Microwaved placenta is very unpleasant.
First off: I'm drunk so fuck you. Second: you weren't a bad girlfriend. Tres: thats 3 in spanish. Number 4: fuck 3 Doors Down
Gym doesn't open till 11. I'm sure that of the other four people waiting in the lobby, I'm the only one still drunk and only going to the gym to shower.
There is still throw up in my sink from before break. God I missed this place
we're ranked number 5 for having the most pot in the country for a university school. idk if i should feel worried or just plain blessed.
My #1 goal this summer is to get drunk at olive garden
I'm not sure if what i'm hearing downstairs is sex or not, but if it is, it sounds like there's a dog involved...i'm mildly concerned.
So somehow I got from NYC to a suburban town in the middle of Jersey.
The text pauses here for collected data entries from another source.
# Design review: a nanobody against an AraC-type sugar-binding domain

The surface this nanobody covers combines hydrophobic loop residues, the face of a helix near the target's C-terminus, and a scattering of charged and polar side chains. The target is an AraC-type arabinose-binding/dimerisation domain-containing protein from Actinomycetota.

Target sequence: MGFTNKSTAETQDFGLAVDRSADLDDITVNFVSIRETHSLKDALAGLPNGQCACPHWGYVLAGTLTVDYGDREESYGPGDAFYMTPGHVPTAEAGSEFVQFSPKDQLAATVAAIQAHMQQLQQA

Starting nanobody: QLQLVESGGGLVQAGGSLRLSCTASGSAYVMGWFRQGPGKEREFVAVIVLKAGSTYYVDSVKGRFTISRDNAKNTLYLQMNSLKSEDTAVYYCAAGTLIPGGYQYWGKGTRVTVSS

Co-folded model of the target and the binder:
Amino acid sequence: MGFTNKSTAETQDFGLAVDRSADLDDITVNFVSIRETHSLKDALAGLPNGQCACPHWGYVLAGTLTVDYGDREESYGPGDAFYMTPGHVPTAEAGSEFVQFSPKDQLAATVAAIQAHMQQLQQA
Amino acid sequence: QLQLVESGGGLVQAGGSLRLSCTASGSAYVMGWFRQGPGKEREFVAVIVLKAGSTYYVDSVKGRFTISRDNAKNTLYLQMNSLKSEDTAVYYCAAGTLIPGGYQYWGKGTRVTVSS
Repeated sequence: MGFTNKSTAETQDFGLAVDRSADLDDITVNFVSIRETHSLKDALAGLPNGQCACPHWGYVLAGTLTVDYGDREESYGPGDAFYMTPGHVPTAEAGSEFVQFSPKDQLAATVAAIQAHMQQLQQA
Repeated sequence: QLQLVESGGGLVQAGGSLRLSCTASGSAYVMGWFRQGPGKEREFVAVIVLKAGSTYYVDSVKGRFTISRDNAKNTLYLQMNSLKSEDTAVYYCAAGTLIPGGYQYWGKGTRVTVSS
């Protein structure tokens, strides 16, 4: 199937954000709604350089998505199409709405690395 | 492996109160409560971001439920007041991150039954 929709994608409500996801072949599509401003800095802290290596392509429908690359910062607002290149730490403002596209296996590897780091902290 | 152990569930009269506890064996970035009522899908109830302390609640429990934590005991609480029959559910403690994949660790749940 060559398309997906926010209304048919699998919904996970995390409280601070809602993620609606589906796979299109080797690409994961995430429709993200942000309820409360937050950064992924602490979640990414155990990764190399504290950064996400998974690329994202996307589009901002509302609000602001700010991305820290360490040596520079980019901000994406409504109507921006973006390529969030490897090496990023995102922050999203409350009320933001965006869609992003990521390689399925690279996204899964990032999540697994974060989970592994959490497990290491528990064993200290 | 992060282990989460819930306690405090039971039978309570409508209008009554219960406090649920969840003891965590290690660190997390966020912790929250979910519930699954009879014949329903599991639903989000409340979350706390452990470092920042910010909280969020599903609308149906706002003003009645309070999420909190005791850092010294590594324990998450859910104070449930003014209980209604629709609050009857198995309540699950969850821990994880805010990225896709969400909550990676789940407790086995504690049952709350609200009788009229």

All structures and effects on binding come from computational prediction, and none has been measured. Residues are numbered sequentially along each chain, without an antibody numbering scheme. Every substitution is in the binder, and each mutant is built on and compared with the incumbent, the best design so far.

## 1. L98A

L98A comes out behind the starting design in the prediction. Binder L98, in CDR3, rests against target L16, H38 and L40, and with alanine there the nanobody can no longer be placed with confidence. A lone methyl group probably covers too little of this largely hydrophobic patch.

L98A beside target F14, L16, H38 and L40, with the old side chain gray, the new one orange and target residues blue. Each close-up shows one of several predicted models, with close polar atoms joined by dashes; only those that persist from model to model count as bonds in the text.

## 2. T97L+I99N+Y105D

At 4am. Thank god there are trains that can rectify my mistakes...
All I know is that it's pretty damn mean to put a glass wall in a bar.
Fuck you. You would only tell me how to get to your house in Spanish.
our conversations pretty much only consist of the phrase 'fuck you'. and the sex is fantastic. we've got a great thing going here.
I got drunk and tried to make special rice krispie treats, but I made a mess and they were all stuck to my hands, so I just decided to eat my way out of the catastrophe and I think shit's about to get even weirder than usual.
My dad just saw me take dirty one night stand underwear out of my purse. I'm willing to admit I have a problem
"Nobody needs to know that I have a vibrating butt plug and nobody needs to know that I'm probably gonna start wearing it at work"
It got to the point where I was so drunk, playing rock paper scissors as a drinking game seemed like a good idea.